Given that they are already done, it would seem to make for an easy follow-on project, but then PLM counts on that and adds stuff... or some big customer has a huge contract for which they need this-or-that feature in the product... and their industry standards or regulator have just imposed a new demand...
Engineering demands more testers to keep up with the load, and more developers to be able to quickly fix everything the testers find, while also developing new stuff...
Higher management pushes back against that added cost, but gives in partially so that the company can get the big purchase order when the big customer gets their big contract. So the PLMS and Engineering managers hold long sweaty meetings, in which they go back and forth about the miracles that engineering and testing should be able to perform, now that they have been approved 1/3 of the additional resources they said they needed. And of course the realities of staffing ensure that the actual head-counts will only come up to the new allotment after six months (two Agile projects) from now.
Except for the daily scrums, it looks a lot like the old days.
Oh, and the writers are still scrambling at the end to cover what the product _really_ does, as opposed to what everybody was saying it would do, until the crunch caused some changes and deferrals. Oh my.

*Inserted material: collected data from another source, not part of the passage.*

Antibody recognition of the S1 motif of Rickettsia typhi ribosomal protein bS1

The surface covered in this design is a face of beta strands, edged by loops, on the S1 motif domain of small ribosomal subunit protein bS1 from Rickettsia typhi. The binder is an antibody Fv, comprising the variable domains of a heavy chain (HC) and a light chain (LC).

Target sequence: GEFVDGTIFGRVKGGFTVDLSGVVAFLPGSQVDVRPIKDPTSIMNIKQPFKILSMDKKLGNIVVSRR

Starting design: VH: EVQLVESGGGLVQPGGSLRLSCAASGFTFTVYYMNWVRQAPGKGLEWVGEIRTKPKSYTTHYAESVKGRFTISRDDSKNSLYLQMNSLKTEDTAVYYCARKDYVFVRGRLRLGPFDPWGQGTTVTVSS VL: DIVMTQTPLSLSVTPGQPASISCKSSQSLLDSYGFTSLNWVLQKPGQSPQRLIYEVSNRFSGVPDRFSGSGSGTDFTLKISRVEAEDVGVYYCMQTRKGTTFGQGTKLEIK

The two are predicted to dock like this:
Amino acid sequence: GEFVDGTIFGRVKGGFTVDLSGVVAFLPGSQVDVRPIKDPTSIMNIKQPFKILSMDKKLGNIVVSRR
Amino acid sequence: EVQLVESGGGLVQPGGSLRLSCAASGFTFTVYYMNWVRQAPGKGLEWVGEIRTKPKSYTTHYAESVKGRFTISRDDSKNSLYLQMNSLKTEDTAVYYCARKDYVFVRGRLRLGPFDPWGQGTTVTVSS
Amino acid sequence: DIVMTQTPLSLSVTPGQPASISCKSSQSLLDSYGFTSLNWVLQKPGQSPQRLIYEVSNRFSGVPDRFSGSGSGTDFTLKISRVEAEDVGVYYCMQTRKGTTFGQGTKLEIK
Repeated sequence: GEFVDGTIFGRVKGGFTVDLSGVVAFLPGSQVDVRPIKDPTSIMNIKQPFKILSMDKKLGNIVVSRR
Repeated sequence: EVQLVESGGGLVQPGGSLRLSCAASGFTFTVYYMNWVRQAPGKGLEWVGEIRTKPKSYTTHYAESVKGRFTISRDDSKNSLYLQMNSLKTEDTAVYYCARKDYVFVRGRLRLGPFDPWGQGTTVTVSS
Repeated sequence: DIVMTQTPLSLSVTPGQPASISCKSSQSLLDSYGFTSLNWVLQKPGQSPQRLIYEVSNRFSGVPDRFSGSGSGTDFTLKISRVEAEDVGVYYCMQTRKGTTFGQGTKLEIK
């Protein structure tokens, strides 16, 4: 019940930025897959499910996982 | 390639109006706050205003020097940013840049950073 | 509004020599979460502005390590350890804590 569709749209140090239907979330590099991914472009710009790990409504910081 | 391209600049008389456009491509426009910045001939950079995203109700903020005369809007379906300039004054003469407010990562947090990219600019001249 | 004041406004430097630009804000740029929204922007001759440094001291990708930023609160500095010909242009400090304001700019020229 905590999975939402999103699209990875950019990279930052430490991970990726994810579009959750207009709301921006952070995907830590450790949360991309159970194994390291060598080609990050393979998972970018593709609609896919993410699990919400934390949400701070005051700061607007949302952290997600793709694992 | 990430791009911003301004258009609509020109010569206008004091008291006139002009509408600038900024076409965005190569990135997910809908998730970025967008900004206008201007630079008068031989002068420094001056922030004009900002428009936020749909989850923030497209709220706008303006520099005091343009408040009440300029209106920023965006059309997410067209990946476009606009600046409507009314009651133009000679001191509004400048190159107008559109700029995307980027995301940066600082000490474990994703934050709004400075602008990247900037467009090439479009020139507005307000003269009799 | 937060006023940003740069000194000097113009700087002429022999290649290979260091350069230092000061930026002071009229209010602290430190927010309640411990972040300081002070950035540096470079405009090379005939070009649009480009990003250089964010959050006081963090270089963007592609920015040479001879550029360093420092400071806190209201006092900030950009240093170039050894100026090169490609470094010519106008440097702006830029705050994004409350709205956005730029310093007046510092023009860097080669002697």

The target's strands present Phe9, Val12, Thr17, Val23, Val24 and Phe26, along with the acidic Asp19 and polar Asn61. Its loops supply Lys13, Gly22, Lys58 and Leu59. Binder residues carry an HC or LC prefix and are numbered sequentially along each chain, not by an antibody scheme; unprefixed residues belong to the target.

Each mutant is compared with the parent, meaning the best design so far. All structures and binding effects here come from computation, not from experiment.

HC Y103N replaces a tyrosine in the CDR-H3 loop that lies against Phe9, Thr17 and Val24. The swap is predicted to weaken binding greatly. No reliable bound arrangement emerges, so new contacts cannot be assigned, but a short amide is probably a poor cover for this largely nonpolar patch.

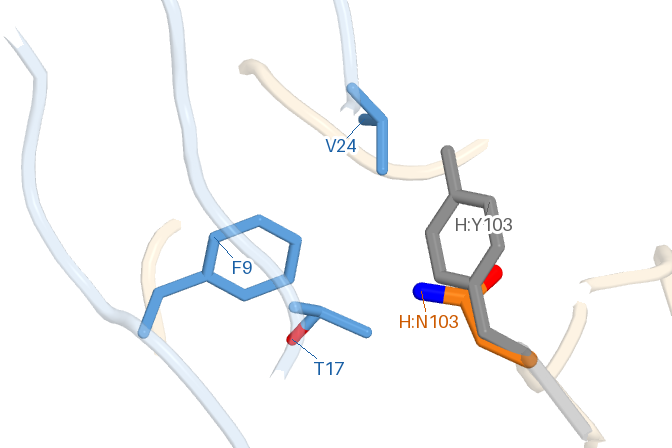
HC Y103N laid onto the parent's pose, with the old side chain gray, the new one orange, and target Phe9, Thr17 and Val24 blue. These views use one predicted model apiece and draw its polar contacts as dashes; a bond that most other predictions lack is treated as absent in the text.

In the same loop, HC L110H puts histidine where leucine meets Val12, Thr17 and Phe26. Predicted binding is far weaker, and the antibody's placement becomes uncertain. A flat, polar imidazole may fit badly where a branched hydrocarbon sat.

-----Original Message-----
From: Jack DeLand
Sent: September-16-13 6:15 AM
To: 'David Farbey'; 'Robert Lauriston'
Cc: 'Chris Despopoulos'; techwr-l -at- lists -dot- techwr-l -dot- com
Subject: RE: SD Times: Tech Writers Should Be Pigs, Not Chickens
I agree and disagree with David and Chris. Yes, I think that Agile is best adopted wholesale, as an organizational change. (For a terrific book on organizational development, see Preferred Futuring by Dr. Larry Lippitt, but note that, as a former intern, I am biased. It's still terrific.)
But I have been on a dev team that successfully implemented Agile methods within an non-Agile org. In this case, it revolved around the scrum master, who was able to maintain a balance of expectations with management, and the project manager, who cleared the way. In my current situation, we have an org that is wholly Agile, and life is definitely easier. Again (IMO) it revolves around a very committed and very talented scrum master, but the management support goes all the way up the ladder to the man with the Carrera S. There is no way of subtracting or negating the human element, unless you want to go to robotics.
I have never been in a waterfall environment where dates did not slip.
Agile, to me, is a terrific improvement over traditional methods, if only because it gives voice and a real degree of control to the people who are actually creating the product as a way of working daily, not as a happy exception. This is key to the "preferred futuring" approach.
I would recommend scrumalliance.org to anyone interested in investigating Agile further. Again, as a graduate, I am biased. But I am also definitely committed. Oink.